The deal was a win-win for both sides. At the time of the acquisition, TABLT was operating at a gross margin of 12% because they sold only branded generics. “Our pursuit is to take the Zeno value proposition around savings to the TABLT ecosystem. In a few quarters, we believe this can help increase the savings of customers from 18% to 35% on their prescription and increase gross margin from 12% to 30% by introducing our private labels and trade generics,” says Agarwal.
With TABLT, Zeno now has two strong distribution channels that it will be able to leverage to reach more customers. The hyperlocal retail channel, powered by the offline stores, will enable it to serve large urban markets, including the metros. Simultaneously, it will be able to penetrate deeper into semi-urban and rural markets with the cost efficient assisted ecommerce model.
In the metros and cities stores are necessary because of the high demand density. Beyond that Zeno doesn't need stores. In the $25 billion pharmacy market, 40% of the sales comes from beyond the metros.

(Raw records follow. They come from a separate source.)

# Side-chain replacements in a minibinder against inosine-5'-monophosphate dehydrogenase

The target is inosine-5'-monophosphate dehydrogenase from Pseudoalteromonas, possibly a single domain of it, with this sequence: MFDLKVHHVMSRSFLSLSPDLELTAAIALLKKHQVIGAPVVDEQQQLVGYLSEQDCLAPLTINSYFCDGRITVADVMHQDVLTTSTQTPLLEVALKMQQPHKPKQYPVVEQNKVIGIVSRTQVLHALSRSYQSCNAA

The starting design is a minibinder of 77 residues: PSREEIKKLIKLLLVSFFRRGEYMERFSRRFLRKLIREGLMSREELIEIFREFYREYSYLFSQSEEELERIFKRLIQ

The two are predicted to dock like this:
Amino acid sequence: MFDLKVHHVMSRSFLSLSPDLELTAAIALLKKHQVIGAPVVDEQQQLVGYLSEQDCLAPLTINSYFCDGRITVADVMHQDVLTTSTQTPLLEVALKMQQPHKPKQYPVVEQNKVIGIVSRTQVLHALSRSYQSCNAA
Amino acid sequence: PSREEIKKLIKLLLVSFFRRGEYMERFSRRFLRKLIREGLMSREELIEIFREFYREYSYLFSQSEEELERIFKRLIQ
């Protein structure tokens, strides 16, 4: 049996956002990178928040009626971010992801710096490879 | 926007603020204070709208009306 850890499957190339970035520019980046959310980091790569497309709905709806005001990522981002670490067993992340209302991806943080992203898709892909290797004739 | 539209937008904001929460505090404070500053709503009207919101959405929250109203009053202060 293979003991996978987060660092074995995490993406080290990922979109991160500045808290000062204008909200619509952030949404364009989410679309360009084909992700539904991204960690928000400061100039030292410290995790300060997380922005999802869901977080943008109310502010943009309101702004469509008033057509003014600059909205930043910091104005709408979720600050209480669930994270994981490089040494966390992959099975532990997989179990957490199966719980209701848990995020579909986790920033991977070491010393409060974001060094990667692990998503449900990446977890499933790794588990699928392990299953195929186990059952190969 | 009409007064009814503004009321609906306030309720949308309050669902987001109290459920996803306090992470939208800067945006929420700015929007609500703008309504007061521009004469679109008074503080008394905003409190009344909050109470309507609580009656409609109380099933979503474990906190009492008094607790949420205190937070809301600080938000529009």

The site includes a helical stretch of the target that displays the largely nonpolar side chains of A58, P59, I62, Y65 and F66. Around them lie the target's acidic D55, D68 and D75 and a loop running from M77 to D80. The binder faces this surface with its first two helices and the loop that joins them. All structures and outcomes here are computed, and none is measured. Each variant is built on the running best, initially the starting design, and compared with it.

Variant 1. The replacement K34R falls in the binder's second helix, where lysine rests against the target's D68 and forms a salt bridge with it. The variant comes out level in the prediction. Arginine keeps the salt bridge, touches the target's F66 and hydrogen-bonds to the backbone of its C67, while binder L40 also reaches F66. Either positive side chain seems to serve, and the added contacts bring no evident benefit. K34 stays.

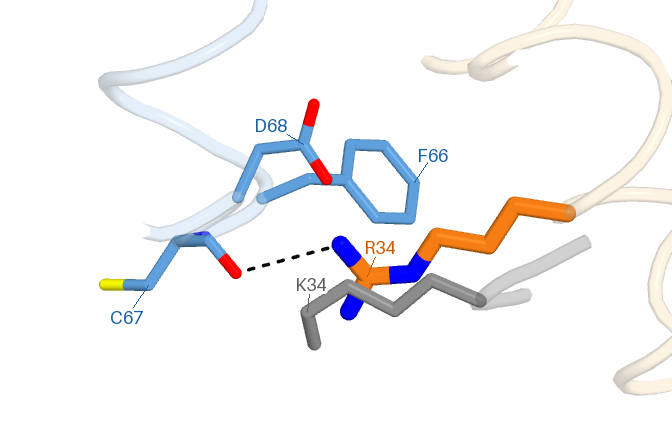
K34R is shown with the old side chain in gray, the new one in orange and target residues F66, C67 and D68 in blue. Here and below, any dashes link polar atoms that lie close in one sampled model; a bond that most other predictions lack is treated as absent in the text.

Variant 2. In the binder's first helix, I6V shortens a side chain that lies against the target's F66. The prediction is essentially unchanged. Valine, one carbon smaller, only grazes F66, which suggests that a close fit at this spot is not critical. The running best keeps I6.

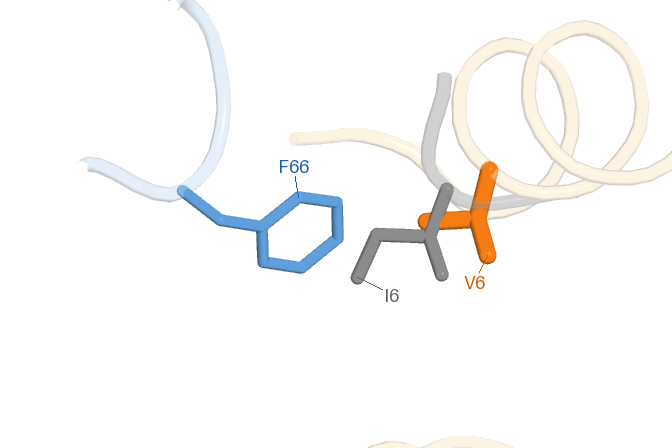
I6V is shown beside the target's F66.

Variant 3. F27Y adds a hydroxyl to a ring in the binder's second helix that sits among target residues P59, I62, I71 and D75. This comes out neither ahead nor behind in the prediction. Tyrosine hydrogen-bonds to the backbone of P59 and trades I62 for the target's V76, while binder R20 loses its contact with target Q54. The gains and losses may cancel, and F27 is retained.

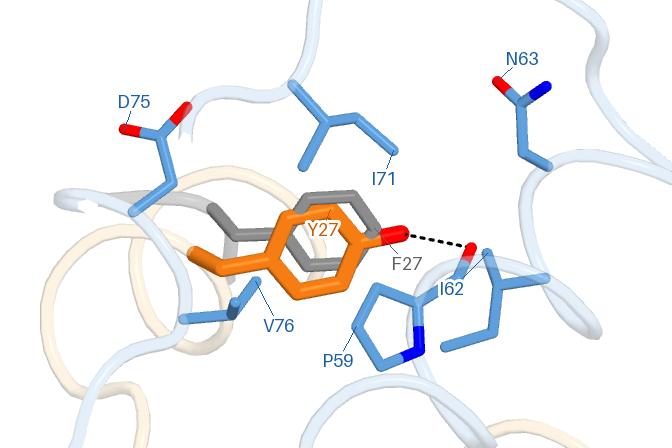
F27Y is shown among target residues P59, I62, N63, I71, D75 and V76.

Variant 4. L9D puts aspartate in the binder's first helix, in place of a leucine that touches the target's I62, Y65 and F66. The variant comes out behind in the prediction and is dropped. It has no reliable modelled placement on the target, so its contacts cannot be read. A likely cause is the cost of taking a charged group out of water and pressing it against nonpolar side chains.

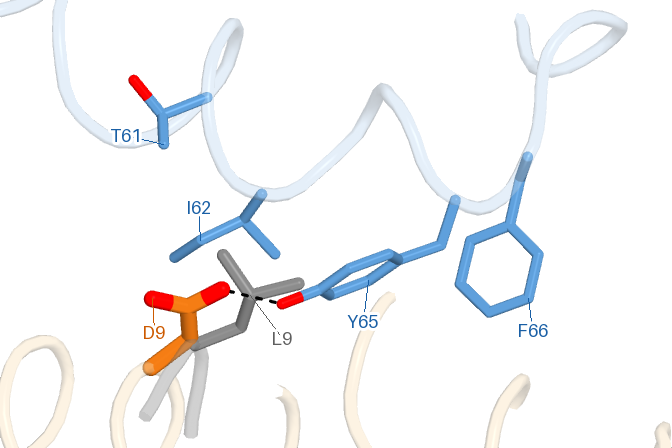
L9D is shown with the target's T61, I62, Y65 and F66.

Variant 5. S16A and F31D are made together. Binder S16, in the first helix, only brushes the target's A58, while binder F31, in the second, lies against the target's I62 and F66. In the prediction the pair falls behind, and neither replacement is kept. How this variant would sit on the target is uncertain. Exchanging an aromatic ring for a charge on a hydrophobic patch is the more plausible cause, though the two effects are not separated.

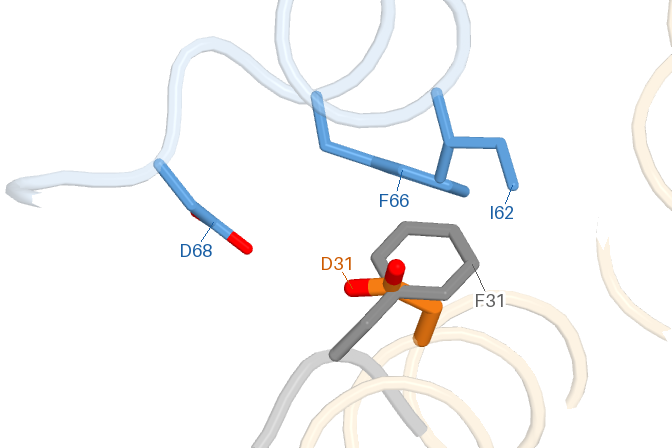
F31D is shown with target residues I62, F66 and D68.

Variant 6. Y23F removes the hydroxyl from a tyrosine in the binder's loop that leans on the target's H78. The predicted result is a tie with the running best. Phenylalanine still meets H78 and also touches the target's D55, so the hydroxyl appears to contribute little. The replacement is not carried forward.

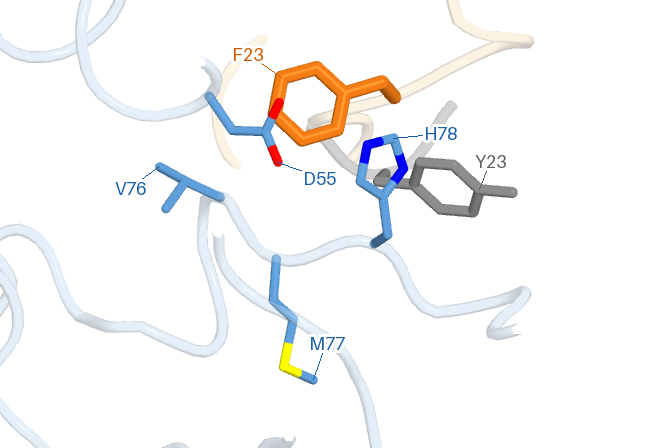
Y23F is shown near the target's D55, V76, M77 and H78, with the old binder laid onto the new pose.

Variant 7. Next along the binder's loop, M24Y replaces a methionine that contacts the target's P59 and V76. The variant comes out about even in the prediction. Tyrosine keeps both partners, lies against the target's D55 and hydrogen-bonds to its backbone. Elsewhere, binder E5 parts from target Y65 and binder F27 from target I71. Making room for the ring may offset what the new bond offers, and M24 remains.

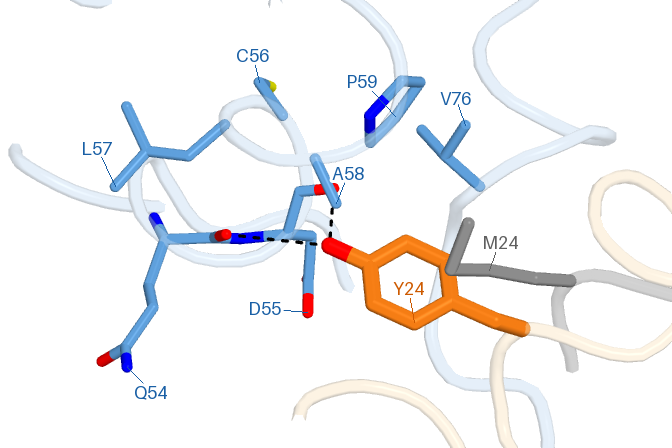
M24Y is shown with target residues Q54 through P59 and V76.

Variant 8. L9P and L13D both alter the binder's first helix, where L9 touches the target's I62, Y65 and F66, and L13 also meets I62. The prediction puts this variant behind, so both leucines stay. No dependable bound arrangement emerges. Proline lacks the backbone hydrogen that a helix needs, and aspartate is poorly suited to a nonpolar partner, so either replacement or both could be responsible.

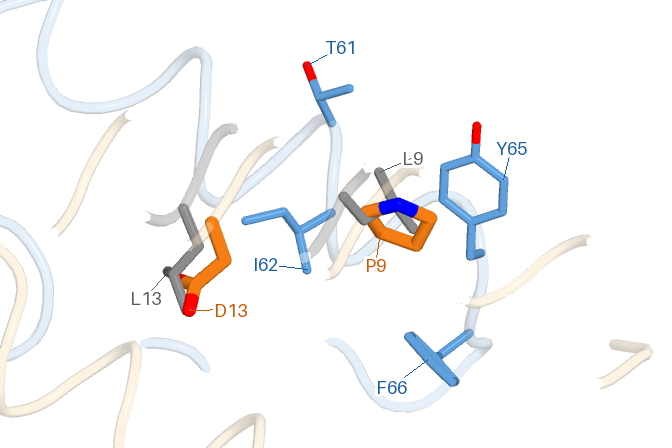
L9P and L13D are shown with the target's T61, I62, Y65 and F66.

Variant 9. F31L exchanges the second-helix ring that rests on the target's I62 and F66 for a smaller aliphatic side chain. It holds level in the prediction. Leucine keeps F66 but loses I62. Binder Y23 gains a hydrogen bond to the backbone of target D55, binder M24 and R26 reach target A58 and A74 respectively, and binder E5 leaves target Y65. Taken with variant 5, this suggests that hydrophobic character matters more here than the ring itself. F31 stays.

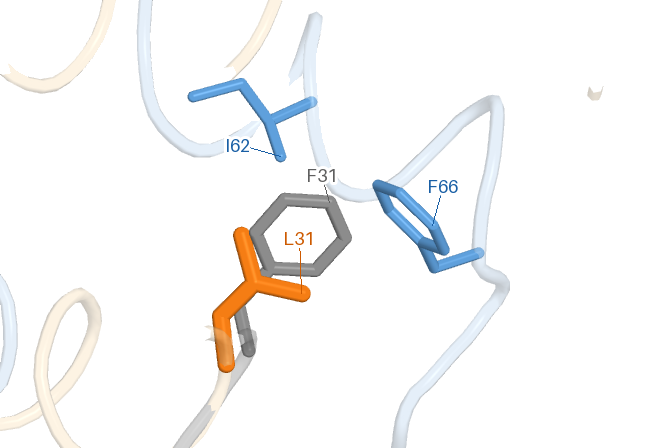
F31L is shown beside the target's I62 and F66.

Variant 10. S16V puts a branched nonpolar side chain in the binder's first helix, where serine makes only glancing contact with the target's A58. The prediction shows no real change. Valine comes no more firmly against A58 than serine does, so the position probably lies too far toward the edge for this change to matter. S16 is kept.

While Zeno had already created a differentiated value proposition with its focus on trade generics, having these two well defined distribution channels in its arsenal gives it the tools to optimise the potential of that value proposition. Trade generics currently account for only 5-8%% of overall pharmacy sales in India, largely on account of lack of awareness among consumers, offering significant headroom for growth.
The next 12-18 months will be crucial for Zeno to demonstrate the validity of Horizon 2 – the social commerce distribution channel. The offline stores-led retail channel is already close to achieving profitability. Going forward it intends to expand its network further to deepen its presence in its chosen markets.
“In the last 15-18 months, one of the key changes in our strategy was to bring the retail model to profitability. We consciously took a pause on expansion and focused on leveraging efficiencies. With the latest capital infusion, we will go back to scaling the retail network” says Agarwal.
In parallel, it will focus on scaling the capital-efficient assisted ecommerce channel over the next few quarters. Additionally, it is working on opening up more digital channels to deepen its presence in the market.
While the pursuit of growth is priority, the company is clear that it will never pursue growth at any cost. “We have seen growth-at-any-cost models suffer from fragile foundations. I’m not saying high growth is bad. But we are not in this for 4-5 years. The democratisation of healthcare as a vision is larger than short term growth strategy. We want to build a business that sustains over a long time. We understand that there may be a learning curve there but we are willing to undergo that learning if it takes us towards building a sustainable business for the long term,” says Agarwal.